Classification of craniopharyngeal ducts

Type	Features	Antero-posterior diameter
Type 1	Incidental canals	Range: 0.7–1.1 mm Median: 0.8
Type 2	Canals with ectopic adenohypophysis	Range: 3.5–4.4 mm Median: 3.9
Type 3A	Canals with cephaloceles	Range: 5.9–31.0 mm Median: 9.0
Type 3B	Associated tumours (e.g. pituitary adenoma, craniopharyngioma, dermoid, teratoma and glioma)	As type 3A
Type 3C	Features of both type 3A and B	As type 3A

Brain imaging is indicated only when the diagnosis of meningitis is clinically uncertain and when there is unusual presentation or suspected complication (reduced level of consciousness or focal neurological signs).[8] In cases of meningitis with predisposing factors, such as skull base fracture, middle ear and mastoid infection, imaging is necessary to identify the underlying cause. Our case illustrates the importance of reviewing the skull base in patients with recurrent meningitis, as early identification and treatment of an abnormal communication can potentially prevent further intracranial infections.

Standard CT imaging of the head as well as MR sequences may at times be suboptimal for demonstrating a narrow craniopharyngeal duct. A high-resolution CT scan of the skull base postprocessed with bone algorithm and viewed with wide (bone) window may be necessary to demonstrate a narrow craniopharyngeal duct. MRI is necessary to localize the pituitary and exclude the presence of associated neoplasms. A sagittal heavily T 2 weighted sequence acquired volumetrically may also be helpful in further characterizing the abnormality, as in our case.

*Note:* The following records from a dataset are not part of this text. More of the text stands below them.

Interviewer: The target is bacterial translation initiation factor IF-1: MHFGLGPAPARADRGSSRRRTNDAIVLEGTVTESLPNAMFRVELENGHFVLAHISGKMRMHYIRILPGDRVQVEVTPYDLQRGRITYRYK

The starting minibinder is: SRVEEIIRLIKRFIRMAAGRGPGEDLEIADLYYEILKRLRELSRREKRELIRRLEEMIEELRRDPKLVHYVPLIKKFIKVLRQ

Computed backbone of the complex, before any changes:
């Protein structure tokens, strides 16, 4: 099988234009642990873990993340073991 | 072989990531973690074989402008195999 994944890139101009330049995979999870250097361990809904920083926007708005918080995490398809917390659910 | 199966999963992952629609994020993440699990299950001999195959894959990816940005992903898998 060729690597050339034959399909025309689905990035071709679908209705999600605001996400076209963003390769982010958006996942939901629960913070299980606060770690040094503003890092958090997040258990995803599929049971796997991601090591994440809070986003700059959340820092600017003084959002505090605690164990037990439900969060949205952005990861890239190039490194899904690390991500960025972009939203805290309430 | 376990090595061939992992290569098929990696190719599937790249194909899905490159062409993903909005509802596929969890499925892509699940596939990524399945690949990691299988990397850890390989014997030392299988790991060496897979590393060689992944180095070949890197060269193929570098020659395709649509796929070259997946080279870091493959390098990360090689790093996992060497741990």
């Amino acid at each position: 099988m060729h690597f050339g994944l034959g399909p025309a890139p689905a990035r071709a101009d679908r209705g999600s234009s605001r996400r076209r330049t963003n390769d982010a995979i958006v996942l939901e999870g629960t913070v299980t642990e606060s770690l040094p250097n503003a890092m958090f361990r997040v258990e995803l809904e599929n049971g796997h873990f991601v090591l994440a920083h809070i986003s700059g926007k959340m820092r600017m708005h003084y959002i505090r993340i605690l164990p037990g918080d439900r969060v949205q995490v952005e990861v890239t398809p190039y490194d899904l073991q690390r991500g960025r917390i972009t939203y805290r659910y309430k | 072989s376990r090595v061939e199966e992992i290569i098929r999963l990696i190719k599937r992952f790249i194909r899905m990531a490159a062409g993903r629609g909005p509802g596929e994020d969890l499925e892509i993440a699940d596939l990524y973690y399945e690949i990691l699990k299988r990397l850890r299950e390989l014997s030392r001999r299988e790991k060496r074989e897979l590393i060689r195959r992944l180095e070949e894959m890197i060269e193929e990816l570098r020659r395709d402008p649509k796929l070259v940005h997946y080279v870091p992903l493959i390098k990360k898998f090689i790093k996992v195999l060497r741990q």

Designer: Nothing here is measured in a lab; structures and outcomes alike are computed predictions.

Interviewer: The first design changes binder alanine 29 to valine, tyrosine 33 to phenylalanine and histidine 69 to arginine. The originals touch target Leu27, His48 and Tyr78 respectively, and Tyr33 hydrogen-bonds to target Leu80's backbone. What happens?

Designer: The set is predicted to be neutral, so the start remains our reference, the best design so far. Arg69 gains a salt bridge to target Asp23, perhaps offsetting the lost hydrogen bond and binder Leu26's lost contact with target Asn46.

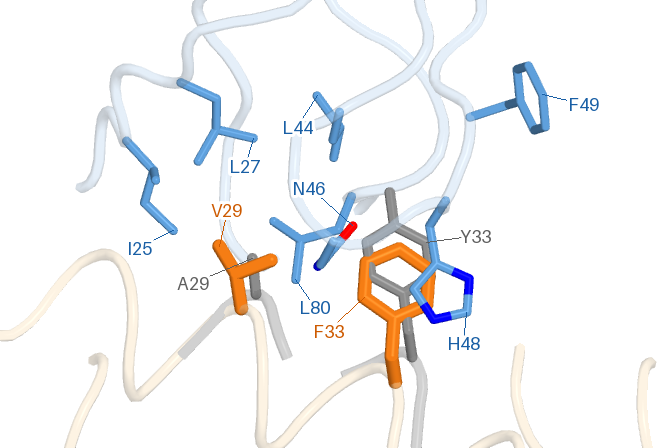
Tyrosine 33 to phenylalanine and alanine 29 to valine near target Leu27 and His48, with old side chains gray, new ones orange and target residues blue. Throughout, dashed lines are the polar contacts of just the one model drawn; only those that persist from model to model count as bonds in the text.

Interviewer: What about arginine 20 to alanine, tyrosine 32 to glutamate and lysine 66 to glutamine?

Correlation of the type of organism isolated from the CSF and/or blood in recurrent meningitis and the site of anatomical defect has been described.[9] There is a predisposition of S. pneumoniae in patients with intracranial encephalocoeles. The isolation of S. pneumoniae from the CSF and blood on two occasions in our patient prompted the review of the CT scan, which led to the diagnosis of the persistent craniopharyngeal duct.

There are different approaches to the repair of a craniopharyngeal duct that include transcranial, transoral–transpalatal and transsphenoidal endoscopic, with some controversy existing regarding the choice of approach.[5] Our patient was treated with transsphenoidal endoscopic approach with good outcome.

The skull base is a “review area” in imaging of patient with intracranial infection, particularly in cases of recurrent meningitis, in order to exclude underlying defects such as a persistent craniopharyngeal duct.

In recurrent meningitis, the isolation of S. pneumoniae may point towards the presence of such a defect.

High-resolution CT scan of the head with reconstruction in bone algorithm can identify a persistent craniopahryngeal duct, and an MRI is necessary to gather important information such as position of the pituitary and presence/absence of associated neoplasms.

A useful classification system of craniopahryngeal canals based on qualitative and quantitative criteria has been described.

Although controversy exists regarding the surgical approach, our case describes successful treatment using an endoscopic transsphenoidal approach.